太宰治『人間失格』と高田保「恋文」の類似点について
2017/04/15
太宰治『人間失格』と高田保「恋文」の類似点について
太宰治『人間失格』と高田保「恋文」とには、ほんの一部であるが、似たところがある。
該当箇所を引用しよう。
まずは、太宰治『人間失格』から。
「女から来たラヴ・レターで、風呂をわかしてはいった男があるそうですよ」
「あら、いやだ。あなたでしょう?」
「ミルクをわかして飲んだ事はあるんです」
「光栄だわ、飲んでよ」太宰治『人間失格』
これはまた別なある男、捨てかねたがしかし、いつまでそのまゝにもして置きかねた。そこであれこれ思案の末に、それで風呂を沸かしたといふ。大した分量だとまづそれに驚かされるが、恋文風呂、果して首尾よくいゝ気持に温まれたかどうか、御本人はいゝ気持だつたらうが、それを貰ひ風呂した奴はどうだつたか、悪性の風邪など引き込んだかも知れない。
高田保『恋文』
発表された年は・・、面倒だから省略しておくが、『人間失格』、「恋文」の順である。
吉行淳之介が『贋食物誌』に書いているが、毎日書くのは大変だそうである。高田保もネタに詰まって、それで、『人間失格』から思いついたギャグを書いた可能性はあるのだろうか。

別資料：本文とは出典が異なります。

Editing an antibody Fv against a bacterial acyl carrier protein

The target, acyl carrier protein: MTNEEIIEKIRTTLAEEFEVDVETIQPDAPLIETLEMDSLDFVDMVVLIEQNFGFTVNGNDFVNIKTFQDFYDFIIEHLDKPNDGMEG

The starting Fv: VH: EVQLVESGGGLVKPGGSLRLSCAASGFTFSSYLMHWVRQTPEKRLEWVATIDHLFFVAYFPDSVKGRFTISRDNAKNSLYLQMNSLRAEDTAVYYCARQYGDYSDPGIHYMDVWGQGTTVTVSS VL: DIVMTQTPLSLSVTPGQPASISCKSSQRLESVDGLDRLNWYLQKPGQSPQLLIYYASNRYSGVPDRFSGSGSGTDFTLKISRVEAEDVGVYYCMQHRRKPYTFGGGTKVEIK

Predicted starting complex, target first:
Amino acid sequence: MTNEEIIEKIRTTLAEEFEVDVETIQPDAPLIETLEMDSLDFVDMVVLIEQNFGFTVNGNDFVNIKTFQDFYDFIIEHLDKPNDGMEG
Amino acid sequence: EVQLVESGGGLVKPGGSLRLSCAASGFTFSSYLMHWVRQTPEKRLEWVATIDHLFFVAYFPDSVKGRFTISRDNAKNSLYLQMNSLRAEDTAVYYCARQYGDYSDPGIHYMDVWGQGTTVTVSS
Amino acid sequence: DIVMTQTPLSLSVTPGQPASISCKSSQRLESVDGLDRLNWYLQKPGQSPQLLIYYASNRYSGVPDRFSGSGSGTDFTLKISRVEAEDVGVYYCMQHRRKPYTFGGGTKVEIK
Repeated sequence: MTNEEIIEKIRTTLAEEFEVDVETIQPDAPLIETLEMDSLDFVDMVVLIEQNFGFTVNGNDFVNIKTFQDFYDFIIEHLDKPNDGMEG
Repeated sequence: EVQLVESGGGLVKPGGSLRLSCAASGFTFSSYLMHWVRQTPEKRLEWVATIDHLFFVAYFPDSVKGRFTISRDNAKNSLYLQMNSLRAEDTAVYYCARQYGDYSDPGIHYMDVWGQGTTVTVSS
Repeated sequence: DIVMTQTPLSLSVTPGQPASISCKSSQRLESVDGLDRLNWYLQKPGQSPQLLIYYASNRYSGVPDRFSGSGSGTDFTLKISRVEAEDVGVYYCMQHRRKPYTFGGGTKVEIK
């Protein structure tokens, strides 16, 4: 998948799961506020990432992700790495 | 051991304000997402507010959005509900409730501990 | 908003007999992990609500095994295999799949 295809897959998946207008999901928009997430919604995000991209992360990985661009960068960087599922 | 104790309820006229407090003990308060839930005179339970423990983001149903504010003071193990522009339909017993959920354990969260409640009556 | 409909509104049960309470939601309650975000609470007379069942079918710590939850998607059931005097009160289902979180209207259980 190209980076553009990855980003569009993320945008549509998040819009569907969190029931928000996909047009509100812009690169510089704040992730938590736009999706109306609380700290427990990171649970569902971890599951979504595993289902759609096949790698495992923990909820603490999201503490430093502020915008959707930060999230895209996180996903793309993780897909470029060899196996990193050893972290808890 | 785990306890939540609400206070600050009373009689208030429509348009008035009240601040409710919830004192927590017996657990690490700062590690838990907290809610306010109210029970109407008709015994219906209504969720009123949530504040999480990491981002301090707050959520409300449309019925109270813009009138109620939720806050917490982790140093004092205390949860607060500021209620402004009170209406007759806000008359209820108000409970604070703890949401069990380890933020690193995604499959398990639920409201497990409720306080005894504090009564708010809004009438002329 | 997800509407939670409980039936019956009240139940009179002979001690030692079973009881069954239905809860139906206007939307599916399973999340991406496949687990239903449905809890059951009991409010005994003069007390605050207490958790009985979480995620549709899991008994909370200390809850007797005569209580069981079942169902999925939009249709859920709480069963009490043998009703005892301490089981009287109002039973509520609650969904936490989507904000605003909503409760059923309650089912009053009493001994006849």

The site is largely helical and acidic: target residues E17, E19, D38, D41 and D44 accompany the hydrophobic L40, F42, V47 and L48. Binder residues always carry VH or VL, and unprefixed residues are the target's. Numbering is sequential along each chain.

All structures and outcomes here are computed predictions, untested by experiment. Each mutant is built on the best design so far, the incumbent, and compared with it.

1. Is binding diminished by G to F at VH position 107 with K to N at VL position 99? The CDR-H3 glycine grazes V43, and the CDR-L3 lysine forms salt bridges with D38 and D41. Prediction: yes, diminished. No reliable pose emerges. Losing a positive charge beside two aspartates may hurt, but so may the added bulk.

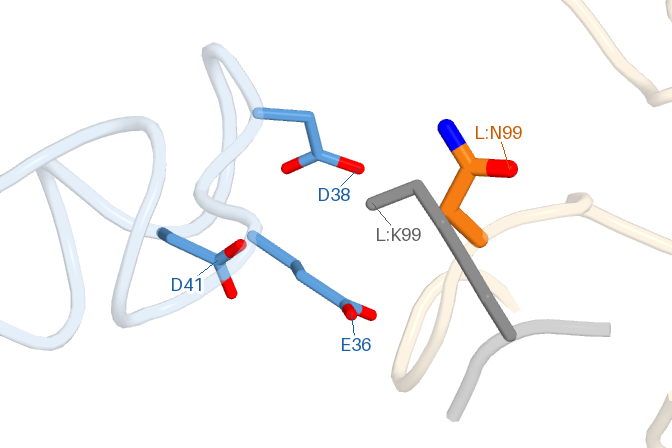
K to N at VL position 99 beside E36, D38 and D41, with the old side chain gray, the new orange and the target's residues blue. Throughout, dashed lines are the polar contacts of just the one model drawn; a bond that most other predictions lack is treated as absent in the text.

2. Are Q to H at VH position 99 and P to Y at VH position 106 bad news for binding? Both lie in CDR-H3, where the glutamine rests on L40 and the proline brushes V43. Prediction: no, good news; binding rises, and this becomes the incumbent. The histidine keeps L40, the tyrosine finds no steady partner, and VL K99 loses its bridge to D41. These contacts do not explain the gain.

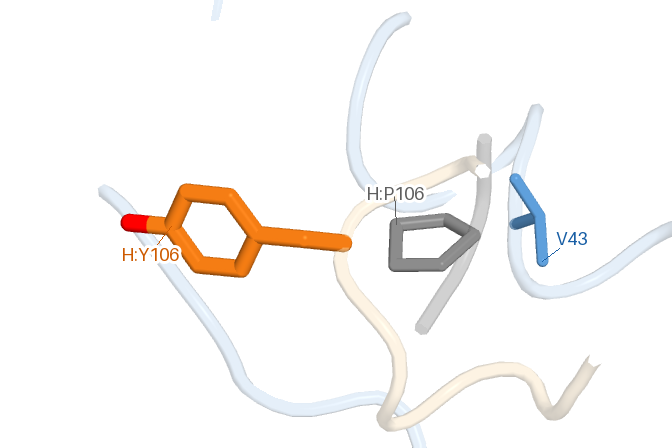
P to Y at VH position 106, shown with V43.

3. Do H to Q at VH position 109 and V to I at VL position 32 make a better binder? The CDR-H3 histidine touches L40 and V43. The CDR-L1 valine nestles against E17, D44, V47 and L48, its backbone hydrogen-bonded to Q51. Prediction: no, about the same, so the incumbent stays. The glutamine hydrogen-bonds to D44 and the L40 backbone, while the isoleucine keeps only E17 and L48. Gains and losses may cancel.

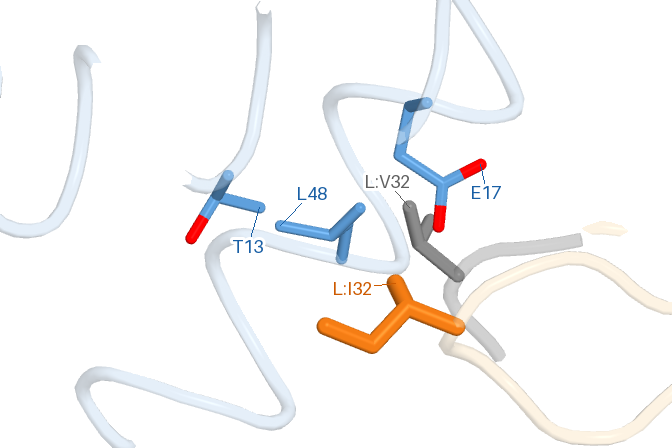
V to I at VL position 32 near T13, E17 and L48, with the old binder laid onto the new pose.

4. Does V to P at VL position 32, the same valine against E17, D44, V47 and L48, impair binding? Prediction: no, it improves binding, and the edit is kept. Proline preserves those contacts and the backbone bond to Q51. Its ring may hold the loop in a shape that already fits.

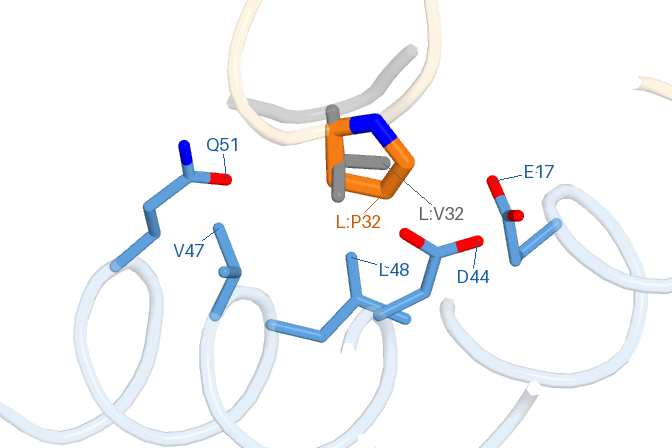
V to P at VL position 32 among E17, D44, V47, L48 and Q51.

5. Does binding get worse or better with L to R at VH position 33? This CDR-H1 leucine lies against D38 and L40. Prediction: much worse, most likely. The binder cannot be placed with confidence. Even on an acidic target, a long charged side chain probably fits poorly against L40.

だが、考えてみたら、このようなギャグは、典拠がなくとも思いつきそうなものである。仲の良い男女の間では取り交わされそうな冗談だ。
もしかすると、当時、こんな冗談がよく言われていたのかもしれないと思ったりもしたが、そうであれば、そうわざわざ紙面に載せるべく書かないような気もする。
太宰、高田保共に、ある本を見て思いついたギャグかもしれない。江戸期のものだとかにないだろうか。
あるいは、太宰が『人間失格』の大庭葉蔵のように 少年雑誌だとかを経由して人を笑わせるネタをたんと持ったのであれば、太宰の幼少期の雑誌を片っ端からめくっていけば、そんなギャグを見つけることができるのかもしれない。
それを知ったところで何になるのか、と言われれば、一言もない。閑人の遊戯の一形態でしかないのかもしれない。
さんざっぱら、引っ張っておいてから、書くが、引用箇所に続く箇所では、昔の恋人が夫を連れて遊びに来たので、その女からもらった恋文で茶を沸かしたという男の話が紹介されている。ちゃんと断り書きがある。曰く、「作り話と聞えるだらうが、これも実話である。」。「これは」、ではなく「これも」とあるのである。先の、風呂を恋文で沸かした男の話は、実話としてあるようである。したがって、典拠云々の今までの話は、なし!ここまで読んだ方、ご苦労様でした!こうしたイタズラをするのも、閑人の遊戯の一形態。
こんなことをやっていたら、敵を作るだろうから、もう少し書いておく。実話とされているからと言って、実話であるという保証はないわけであるし、男なる者の存在が、嘘をさも実話のごとく言っているのかもしれない。なんたって、実話と言っている人は、その現場に居合わせたのではないのだから。やはり、ひな形があるのかもしれない。
気が小さいと、人を担ぐこともできやしない。
太宰治「俗天使」には、ない箇所である。太宰治による大庭葉蔵の性質である、「お道化」、演出ともとれる。